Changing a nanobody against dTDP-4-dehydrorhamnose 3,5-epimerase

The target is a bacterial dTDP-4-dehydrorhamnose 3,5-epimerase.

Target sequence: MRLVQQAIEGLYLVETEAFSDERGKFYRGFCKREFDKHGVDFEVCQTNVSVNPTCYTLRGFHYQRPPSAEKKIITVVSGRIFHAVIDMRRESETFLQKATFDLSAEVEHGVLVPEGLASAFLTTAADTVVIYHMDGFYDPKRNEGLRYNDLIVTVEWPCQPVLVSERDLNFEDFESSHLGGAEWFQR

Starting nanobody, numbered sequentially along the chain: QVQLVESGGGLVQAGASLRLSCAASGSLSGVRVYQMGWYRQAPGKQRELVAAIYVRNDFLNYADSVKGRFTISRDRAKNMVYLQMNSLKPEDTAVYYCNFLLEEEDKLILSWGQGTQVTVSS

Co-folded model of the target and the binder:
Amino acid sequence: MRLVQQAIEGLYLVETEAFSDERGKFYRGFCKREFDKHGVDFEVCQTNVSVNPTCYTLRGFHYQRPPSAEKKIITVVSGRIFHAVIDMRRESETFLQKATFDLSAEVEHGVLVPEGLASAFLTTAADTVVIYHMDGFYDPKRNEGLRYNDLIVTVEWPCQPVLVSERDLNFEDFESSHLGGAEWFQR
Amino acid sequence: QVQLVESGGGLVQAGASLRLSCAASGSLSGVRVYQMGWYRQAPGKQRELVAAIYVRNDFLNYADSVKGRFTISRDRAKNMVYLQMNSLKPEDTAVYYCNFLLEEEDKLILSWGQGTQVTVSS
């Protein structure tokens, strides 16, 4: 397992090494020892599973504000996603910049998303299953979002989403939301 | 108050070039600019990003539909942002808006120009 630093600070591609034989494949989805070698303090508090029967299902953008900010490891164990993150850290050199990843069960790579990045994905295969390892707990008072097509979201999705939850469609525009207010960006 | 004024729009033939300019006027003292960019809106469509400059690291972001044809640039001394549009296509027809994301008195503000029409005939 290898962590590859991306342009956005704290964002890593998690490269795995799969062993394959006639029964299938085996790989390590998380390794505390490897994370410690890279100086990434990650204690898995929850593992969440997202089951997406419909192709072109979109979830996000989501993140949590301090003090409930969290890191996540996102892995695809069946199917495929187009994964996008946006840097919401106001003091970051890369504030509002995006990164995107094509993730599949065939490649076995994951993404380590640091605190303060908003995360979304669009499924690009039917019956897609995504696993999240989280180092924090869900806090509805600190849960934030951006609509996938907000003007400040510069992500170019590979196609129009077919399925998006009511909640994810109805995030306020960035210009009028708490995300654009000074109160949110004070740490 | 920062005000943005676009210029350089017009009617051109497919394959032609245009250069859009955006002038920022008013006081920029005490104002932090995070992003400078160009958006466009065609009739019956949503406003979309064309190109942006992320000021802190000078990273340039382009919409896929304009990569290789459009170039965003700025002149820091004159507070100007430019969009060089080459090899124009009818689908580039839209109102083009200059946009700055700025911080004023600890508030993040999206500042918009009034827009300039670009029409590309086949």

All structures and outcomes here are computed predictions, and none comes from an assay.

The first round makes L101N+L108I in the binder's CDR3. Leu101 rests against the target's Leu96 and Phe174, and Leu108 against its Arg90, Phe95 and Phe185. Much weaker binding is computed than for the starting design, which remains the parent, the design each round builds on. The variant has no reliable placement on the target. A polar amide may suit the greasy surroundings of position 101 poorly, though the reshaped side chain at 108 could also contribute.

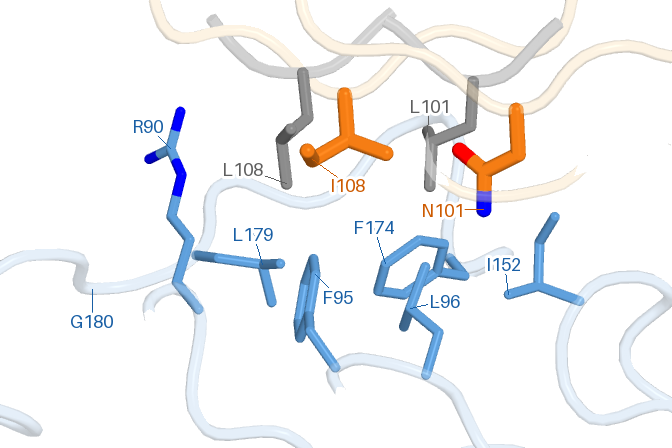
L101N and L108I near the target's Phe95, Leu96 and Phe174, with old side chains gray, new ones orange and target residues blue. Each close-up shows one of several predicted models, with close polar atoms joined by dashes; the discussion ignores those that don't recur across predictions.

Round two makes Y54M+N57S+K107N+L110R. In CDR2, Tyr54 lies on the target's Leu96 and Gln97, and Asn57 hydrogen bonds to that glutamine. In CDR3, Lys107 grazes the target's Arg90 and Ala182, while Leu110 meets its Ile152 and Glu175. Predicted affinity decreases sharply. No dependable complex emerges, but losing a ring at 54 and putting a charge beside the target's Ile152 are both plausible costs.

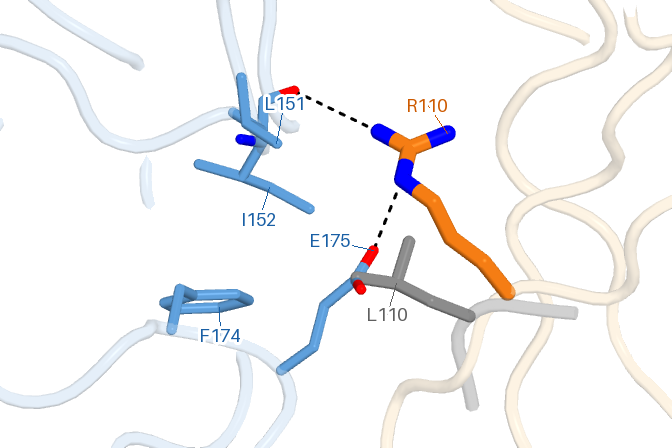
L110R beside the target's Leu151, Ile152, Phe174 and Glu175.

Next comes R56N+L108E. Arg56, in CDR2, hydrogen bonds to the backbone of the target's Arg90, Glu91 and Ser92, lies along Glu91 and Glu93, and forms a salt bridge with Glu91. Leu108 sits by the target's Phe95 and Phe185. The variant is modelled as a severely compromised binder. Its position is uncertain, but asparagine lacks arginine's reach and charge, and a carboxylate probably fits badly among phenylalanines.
--*--
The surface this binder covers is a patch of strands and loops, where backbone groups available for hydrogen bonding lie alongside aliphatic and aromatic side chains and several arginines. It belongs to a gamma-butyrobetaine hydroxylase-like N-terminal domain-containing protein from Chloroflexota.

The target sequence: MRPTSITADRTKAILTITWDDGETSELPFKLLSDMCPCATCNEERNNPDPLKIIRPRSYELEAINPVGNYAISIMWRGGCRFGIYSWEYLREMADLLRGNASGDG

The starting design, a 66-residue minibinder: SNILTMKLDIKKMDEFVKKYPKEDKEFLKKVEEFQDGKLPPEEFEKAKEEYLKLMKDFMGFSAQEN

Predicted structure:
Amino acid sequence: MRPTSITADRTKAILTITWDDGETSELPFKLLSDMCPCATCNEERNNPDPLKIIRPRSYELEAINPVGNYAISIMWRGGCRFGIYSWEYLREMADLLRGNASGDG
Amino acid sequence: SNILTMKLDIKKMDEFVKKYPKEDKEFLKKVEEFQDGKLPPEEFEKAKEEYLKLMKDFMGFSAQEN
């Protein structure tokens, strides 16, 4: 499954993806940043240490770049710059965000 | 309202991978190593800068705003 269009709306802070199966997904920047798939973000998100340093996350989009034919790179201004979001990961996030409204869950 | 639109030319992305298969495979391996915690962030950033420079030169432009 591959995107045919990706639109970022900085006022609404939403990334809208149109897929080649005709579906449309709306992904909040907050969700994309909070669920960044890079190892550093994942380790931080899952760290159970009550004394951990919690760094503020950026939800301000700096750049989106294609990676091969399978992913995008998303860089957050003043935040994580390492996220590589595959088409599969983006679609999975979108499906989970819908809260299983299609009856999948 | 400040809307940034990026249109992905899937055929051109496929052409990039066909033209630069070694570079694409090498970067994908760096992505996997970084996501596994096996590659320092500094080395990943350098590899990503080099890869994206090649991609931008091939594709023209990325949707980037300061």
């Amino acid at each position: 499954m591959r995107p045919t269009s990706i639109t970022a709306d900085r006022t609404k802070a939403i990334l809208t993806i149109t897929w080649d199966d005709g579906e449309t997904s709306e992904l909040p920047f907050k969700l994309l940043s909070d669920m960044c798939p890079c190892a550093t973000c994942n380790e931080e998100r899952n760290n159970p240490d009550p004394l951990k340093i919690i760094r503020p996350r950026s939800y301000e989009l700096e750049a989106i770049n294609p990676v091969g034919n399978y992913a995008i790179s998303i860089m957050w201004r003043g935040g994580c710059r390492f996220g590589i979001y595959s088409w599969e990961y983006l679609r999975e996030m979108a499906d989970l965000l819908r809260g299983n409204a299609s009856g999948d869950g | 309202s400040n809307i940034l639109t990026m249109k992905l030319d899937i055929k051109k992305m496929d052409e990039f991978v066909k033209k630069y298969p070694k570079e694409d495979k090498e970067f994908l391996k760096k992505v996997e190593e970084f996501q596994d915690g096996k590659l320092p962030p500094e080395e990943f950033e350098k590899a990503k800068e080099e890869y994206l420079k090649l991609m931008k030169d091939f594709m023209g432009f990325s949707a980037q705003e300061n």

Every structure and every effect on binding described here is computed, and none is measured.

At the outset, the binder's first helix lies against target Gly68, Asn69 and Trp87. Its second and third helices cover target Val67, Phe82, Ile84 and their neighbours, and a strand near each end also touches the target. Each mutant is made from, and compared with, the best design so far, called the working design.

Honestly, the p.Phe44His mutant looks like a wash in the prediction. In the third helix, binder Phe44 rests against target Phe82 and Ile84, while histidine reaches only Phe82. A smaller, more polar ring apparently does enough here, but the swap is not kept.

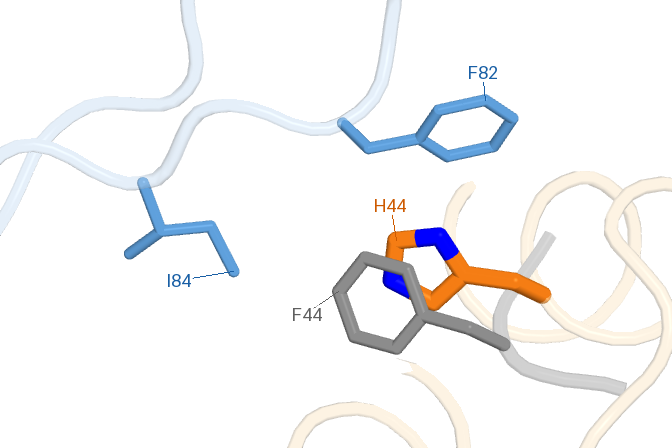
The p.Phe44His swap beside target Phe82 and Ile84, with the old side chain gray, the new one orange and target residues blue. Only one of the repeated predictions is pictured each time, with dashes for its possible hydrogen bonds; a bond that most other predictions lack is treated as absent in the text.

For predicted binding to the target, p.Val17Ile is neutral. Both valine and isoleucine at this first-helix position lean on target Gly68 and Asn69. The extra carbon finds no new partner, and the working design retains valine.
--*--
EXERCISE DIRECTIONS →
Find the line with "The p.Phe44His swap" in the material above. Reproduce it and each line after it up to and including the line with "For predicted binding".

SOLUTION →
The p.Phe44His swap beside target Phe82 and Ile84, with the old side chain gray, the new one orange and target residues blue. Only one of the repeated predictions is pictured each time, with dashes for its possible hydrogen bonds; a bond that most other predictions lack is treated as absent in the text.

For predicted binding to the target, p.Val17Ile is neutral. Both valine and isoleucine at this first-helix position lean on target Gly68 and Asn69. The extra carbon finds no new partner, and the working design retains valine.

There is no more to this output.